── Task material

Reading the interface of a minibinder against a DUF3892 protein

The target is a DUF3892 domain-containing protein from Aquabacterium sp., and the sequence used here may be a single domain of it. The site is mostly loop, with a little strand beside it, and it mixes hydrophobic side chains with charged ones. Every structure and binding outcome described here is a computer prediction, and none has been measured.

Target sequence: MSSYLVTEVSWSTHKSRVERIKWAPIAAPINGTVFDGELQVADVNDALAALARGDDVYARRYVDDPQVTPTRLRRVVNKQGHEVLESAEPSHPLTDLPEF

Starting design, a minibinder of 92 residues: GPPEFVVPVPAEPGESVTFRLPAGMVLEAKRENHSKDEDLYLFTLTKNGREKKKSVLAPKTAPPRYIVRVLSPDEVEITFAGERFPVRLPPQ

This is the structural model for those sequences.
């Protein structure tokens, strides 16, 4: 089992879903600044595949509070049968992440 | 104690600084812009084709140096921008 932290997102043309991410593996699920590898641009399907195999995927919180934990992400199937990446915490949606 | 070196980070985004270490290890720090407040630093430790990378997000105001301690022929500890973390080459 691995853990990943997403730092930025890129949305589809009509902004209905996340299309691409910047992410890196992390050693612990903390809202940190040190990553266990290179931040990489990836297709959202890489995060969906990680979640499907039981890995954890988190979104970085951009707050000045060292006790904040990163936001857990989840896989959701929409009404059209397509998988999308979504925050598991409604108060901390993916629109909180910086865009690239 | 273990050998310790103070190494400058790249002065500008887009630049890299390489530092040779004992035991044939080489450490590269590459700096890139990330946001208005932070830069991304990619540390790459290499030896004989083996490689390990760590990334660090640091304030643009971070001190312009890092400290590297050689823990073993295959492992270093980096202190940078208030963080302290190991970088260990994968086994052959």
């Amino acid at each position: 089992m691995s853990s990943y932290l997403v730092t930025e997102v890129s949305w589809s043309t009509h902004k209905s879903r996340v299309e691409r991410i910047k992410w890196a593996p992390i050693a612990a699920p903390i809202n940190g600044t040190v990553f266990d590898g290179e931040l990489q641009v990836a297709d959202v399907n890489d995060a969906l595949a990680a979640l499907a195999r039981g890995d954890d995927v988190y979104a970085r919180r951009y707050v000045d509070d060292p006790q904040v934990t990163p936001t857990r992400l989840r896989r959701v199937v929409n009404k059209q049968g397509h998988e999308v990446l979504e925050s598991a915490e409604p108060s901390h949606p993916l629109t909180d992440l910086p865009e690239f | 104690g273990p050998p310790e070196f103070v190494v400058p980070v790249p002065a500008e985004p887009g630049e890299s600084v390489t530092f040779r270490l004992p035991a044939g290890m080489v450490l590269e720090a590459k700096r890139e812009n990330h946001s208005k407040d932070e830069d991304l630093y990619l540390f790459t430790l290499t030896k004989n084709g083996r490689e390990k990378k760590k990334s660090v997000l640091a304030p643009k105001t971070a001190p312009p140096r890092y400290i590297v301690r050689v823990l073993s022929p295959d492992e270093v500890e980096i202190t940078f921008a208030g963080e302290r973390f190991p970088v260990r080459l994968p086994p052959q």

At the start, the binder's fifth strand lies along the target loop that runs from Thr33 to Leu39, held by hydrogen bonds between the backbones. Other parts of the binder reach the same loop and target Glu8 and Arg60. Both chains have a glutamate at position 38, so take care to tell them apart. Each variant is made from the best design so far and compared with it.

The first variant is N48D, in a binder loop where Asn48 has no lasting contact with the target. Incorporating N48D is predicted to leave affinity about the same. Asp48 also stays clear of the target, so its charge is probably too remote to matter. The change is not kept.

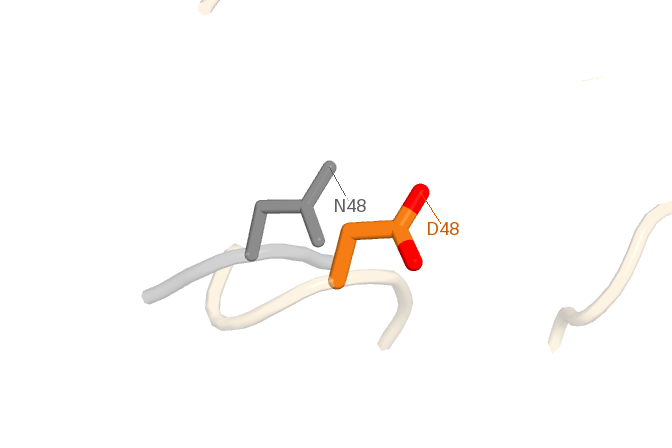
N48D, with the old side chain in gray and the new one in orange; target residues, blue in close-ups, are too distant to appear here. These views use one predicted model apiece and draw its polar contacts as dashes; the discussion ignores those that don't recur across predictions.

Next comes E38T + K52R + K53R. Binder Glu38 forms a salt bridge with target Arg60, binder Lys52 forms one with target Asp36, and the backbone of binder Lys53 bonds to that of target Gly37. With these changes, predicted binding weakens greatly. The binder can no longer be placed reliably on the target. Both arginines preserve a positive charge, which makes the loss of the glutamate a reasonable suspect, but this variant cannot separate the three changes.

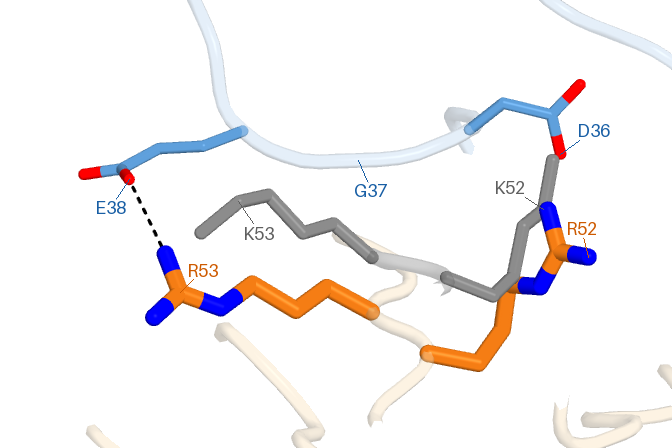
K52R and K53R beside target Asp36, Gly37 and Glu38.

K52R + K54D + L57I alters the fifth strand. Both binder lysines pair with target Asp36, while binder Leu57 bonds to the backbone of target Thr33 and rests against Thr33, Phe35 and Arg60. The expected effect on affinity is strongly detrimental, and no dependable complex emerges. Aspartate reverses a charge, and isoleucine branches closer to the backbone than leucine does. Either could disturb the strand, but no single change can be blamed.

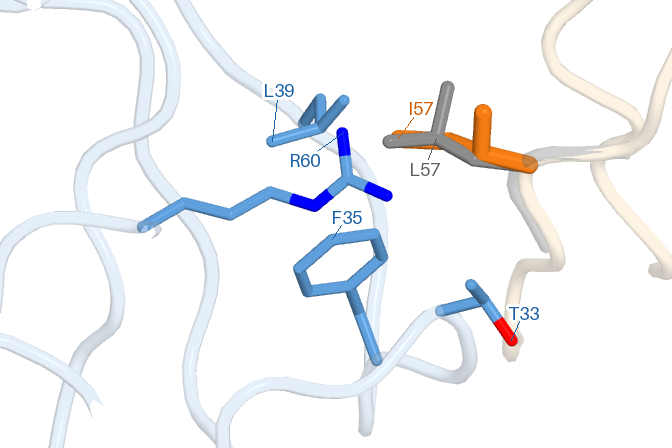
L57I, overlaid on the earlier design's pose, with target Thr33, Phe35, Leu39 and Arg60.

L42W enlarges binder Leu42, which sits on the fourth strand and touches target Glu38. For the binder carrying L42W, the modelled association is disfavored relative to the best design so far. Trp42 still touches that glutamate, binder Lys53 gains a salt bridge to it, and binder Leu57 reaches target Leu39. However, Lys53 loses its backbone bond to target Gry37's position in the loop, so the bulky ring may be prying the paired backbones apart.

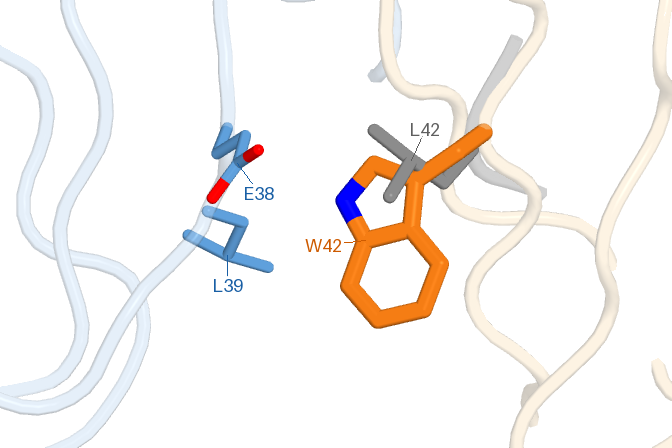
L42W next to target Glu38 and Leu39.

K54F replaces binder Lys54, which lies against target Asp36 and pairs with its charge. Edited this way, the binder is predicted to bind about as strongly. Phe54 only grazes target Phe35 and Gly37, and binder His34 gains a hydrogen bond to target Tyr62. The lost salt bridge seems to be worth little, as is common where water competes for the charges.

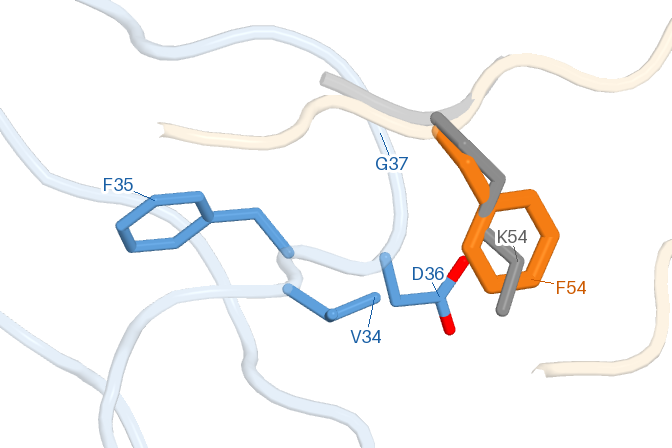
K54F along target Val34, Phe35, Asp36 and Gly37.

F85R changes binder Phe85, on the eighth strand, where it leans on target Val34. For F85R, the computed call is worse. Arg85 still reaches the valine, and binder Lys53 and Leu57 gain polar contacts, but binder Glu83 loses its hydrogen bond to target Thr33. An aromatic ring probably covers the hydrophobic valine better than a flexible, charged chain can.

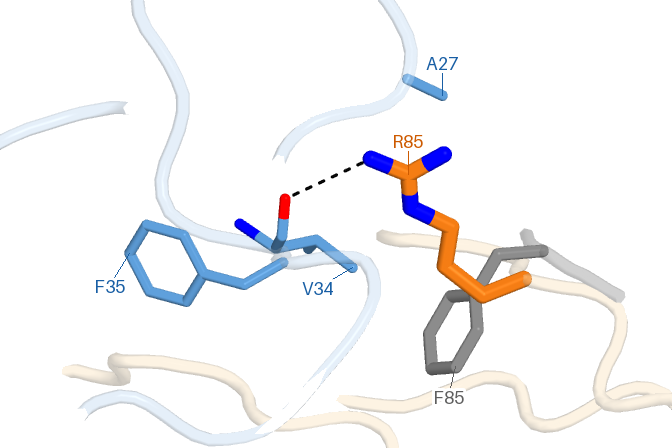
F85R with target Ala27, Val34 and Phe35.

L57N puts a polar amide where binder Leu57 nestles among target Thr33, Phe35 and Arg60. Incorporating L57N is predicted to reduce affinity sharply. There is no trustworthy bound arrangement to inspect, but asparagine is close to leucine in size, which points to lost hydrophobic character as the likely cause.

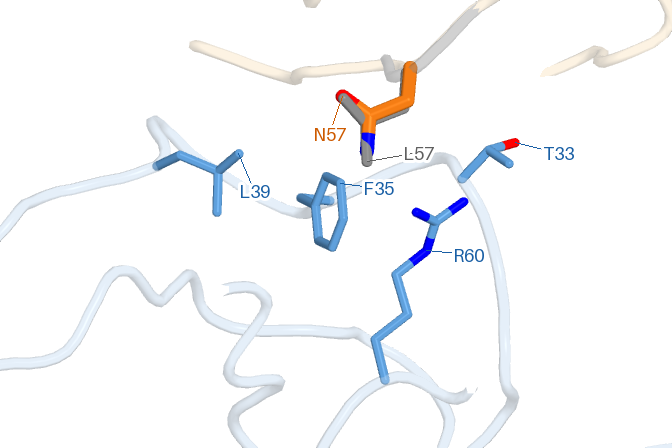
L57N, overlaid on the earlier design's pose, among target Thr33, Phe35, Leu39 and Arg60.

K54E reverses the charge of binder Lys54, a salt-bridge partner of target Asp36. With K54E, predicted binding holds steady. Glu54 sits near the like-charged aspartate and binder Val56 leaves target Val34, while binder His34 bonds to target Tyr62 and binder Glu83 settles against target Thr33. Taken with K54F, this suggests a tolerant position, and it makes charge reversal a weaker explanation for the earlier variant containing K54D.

────

[Brief]: What you return from the records above should be exactly everything from the line with "K52R + K54D" down to the line with "F85R changes binder", both kept, and no pictures.

[Answer section]:
K52R + K54D + L57I alters the fifth strand. Both binder lysines pair with target Asp36, while binder Leu57 bonds to the backbone of target Thr33 and rests against Thr33, Phe35 and Arg60. The expected effect on affinity is strongly detrimental, and no dependable complex emerges. Aspartate reverses a charge, and isoleucine branches closer to the backbone than leucine does. Either could disturb the strand, but no single change can be blamed.

L57I, overlaid on the earlier design's pose, with target Thr33, Phe35, Leu39 and Arg60.

L42W enlarges binder Leu42, which sits on the fourth strand and touches target Glu38. For the binder carrying L42W, the modelled association is disfavored relative to the best design so far. Trp42 still touches that glutamate, binder Lys53 gains a salt bridge to it, and binder Leu57 reaches target Leu39. However, Lys53 loses its backbone bond to target Gry37's position in the loop, so the bulky ring may be prying the paired backbones apart.

L42W next to target Glu38 and Leu39.

K54F replaces binder Lys54, which lies against target Asp36 and pairs with its charge. Edited this way, the binder is predicted to bind about as strongly. Phe54 only grazes target Phe35 and Gly37, and binder His34 gains a hydrogen bond to target Tyr62. The lost salt bridge seems to be worth little, as is common where water competes for the charges.

K54F along target Val34, Phe35, Asp36 and Gly37.

F85R changes binder Phe85, on the eighth strand, where it leans on target Val34. For F85R, the computed call is worse. Arg85 still reaches the valine, and binder Lys53 and Leu57 gain polar contacts, but binder Glu83 loses its hydrogen bond to target Thr33. An aromatic ring probably covers the hydrophobic valine better than a flexible, charged chain can.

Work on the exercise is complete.